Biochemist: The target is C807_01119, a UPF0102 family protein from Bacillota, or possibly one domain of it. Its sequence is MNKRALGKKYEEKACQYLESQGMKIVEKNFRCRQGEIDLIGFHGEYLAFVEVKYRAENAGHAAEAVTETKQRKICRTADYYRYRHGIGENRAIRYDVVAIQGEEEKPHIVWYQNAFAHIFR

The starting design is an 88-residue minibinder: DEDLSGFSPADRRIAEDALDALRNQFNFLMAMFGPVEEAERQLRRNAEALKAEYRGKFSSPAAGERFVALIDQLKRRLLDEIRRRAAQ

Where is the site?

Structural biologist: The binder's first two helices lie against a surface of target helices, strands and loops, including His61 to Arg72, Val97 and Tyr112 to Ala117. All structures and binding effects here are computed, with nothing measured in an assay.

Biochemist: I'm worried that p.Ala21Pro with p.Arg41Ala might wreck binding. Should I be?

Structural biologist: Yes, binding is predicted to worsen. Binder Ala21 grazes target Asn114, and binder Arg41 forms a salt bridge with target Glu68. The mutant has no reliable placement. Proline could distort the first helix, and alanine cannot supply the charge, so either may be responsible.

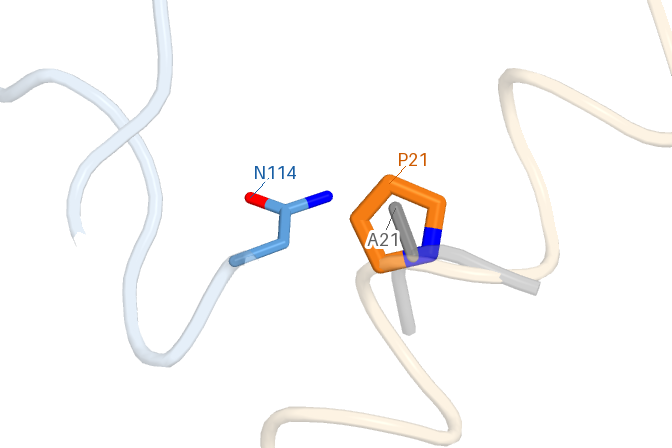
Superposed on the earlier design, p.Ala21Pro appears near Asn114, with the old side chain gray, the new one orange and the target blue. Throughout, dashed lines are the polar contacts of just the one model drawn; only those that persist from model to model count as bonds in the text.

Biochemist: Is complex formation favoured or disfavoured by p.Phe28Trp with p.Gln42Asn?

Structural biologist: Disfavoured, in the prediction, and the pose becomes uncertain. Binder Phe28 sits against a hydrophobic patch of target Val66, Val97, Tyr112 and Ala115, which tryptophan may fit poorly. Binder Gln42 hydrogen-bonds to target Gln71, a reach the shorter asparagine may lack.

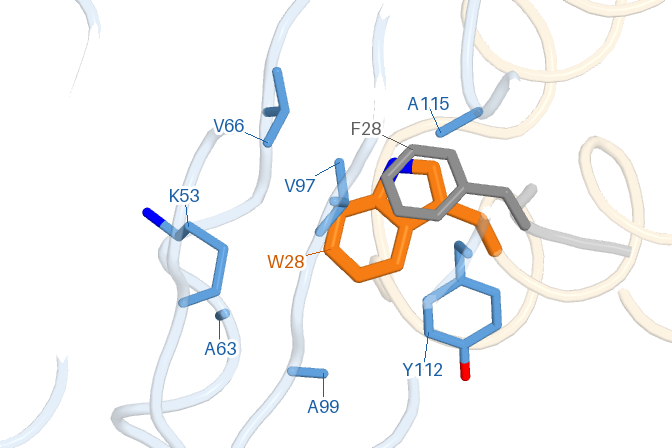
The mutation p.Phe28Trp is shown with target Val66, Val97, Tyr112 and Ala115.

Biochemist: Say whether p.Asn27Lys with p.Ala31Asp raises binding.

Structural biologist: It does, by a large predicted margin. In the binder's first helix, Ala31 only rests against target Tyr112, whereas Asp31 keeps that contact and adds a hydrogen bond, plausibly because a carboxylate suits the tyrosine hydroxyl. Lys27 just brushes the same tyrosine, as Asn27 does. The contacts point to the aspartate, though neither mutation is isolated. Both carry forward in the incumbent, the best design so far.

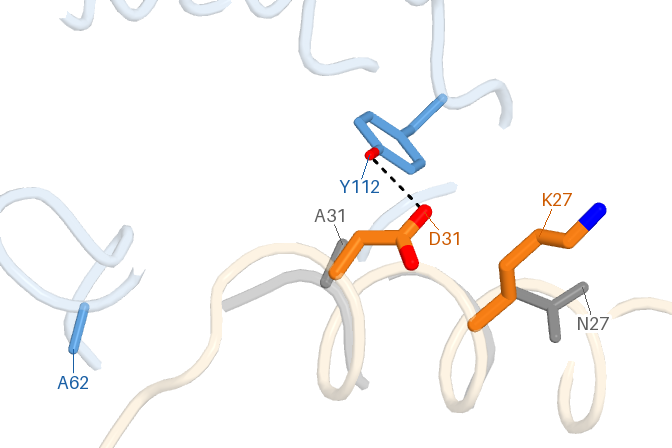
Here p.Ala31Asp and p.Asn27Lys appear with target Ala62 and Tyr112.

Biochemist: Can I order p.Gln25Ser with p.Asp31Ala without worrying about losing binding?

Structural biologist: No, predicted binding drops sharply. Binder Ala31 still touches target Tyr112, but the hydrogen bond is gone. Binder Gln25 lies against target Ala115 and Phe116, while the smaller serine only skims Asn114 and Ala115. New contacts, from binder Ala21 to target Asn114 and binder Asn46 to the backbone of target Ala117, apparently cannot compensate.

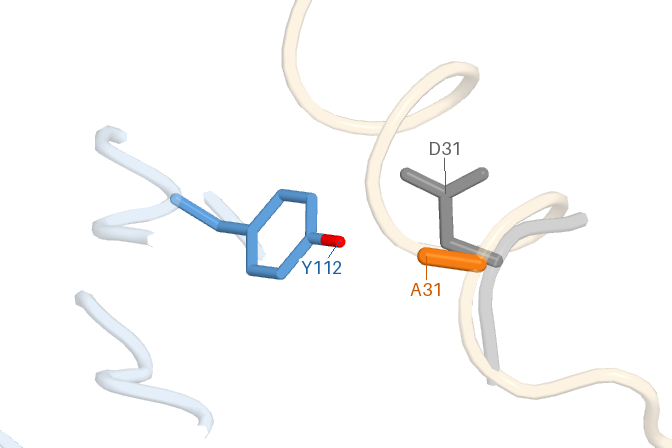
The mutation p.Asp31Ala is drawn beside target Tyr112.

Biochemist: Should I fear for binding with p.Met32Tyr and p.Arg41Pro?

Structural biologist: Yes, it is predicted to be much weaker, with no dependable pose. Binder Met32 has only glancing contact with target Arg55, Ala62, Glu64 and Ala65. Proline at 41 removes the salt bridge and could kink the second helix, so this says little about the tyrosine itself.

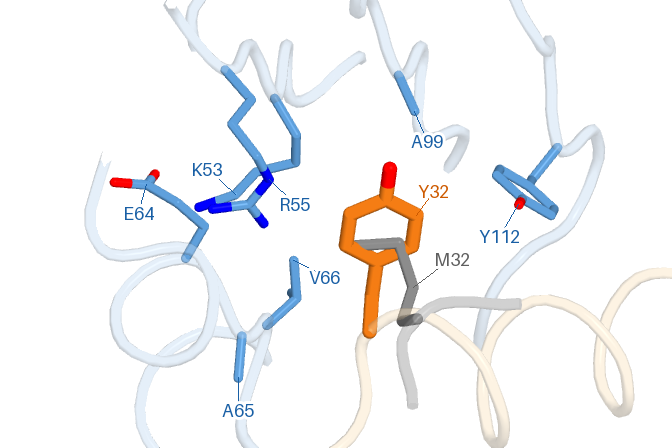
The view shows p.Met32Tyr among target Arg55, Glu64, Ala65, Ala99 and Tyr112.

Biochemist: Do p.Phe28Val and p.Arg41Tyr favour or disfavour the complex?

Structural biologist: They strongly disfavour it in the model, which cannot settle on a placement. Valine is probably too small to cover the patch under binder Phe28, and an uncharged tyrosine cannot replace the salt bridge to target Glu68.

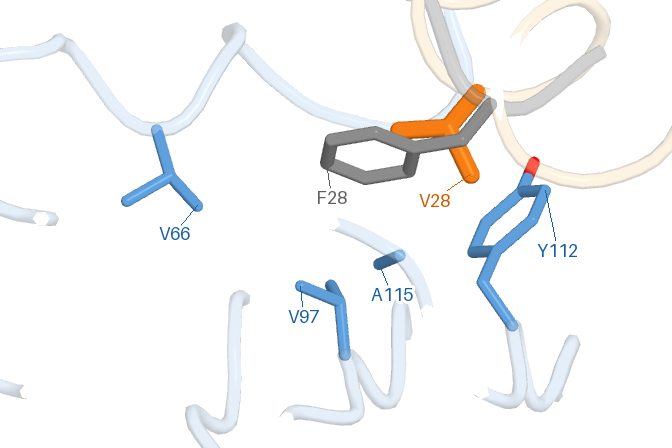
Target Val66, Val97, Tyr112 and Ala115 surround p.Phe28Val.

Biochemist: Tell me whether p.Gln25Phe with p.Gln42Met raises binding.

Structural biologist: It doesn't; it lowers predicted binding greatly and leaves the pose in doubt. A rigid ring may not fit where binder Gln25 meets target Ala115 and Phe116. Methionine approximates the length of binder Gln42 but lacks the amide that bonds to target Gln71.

_ _ _ _ _ _ _

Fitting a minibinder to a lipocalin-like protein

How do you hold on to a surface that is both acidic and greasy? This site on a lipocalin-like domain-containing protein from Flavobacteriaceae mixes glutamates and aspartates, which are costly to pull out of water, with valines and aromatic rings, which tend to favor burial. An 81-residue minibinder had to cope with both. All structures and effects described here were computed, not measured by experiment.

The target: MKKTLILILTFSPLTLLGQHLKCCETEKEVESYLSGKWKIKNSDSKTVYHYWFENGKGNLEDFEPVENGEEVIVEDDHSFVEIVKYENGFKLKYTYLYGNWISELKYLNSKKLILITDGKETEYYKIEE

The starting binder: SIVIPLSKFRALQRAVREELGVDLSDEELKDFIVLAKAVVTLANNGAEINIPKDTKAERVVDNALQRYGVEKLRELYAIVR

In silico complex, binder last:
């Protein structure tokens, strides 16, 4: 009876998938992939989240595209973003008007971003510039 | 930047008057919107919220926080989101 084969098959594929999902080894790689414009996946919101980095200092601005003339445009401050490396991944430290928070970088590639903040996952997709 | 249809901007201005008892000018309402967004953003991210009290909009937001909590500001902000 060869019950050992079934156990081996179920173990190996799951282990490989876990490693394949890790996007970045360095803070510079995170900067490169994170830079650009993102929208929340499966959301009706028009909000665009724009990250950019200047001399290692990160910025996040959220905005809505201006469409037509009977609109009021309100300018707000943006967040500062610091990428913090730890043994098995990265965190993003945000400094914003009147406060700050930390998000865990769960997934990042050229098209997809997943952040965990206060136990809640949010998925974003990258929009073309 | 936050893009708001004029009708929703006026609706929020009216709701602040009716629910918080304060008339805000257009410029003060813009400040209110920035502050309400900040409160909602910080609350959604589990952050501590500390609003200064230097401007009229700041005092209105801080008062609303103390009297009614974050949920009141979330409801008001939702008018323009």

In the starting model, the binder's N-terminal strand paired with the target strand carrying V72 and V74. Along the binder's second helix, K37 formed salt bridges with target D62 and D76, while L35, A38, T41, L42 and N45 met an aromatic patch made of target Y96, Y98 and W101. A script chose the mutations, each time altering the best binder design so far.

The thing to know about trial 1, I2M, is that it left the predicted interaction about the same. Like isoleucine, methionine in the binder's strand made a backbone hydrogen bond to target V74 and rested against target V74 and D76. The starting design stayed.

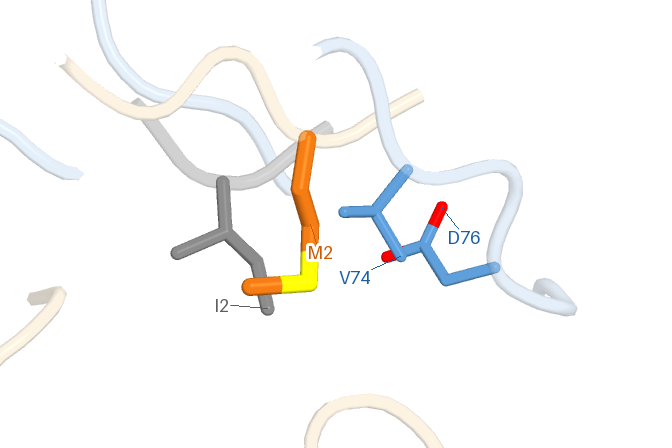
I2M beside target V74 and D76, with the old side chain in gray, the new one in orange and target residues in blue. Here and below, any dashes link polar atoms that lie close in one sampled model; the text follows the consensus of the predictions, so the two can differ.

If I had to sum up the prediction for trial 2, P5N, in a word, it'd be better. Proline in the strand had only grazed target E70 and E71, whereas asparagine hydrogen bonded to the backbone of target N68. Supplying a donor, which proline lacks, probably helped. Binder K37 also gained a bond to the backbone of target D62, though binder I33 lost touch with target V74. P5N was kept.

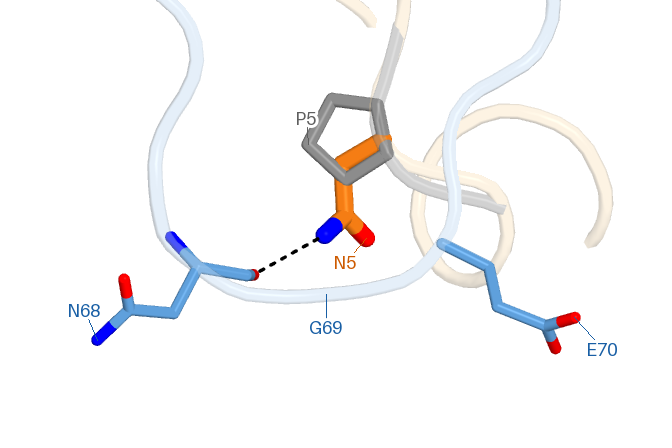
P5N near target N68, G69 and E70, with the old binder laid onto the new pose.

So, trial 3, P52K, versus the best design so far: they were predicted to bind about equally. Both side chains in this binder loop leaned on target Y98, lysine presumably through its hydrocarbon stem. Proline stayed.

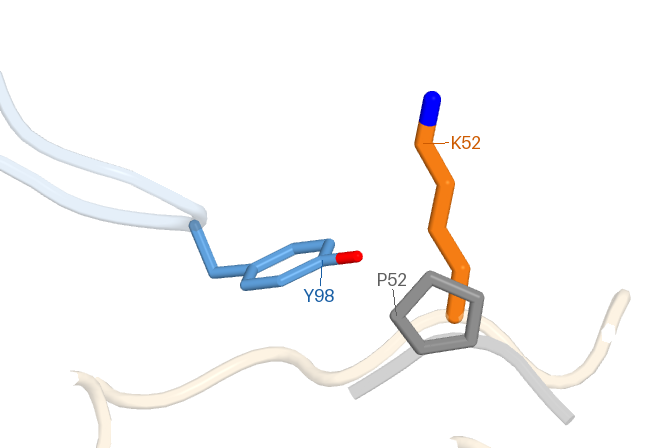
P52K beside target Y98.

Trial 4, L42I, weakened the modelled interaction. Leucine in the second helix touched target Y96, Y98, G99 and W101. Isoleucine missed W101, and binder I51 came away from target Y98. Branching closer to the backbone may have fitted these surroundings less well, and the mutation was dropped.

_ _ _ _ _ _ _

Look through the listing above and copy each line where the string "were" occurs.

How do you hold on to a surface that is both acidic and greasy? This site on a lipocalin-like domain-containing protein from Flavobacteriaceae mixes glutamates and aspartates, which are costly to pull out of water, with valines and aromatic rings, which tend to favor burial. An 81-residue minibinder had to cope with both. All structures and effects described here were computed, not measured by experiment.
So, trial 3, P52K, versus the best design so far: they were predicted to bind about equally. Both side chains in this binder loop leaned on target Y98, lysine presumably through its hydrocarbon stem. Proline stayed.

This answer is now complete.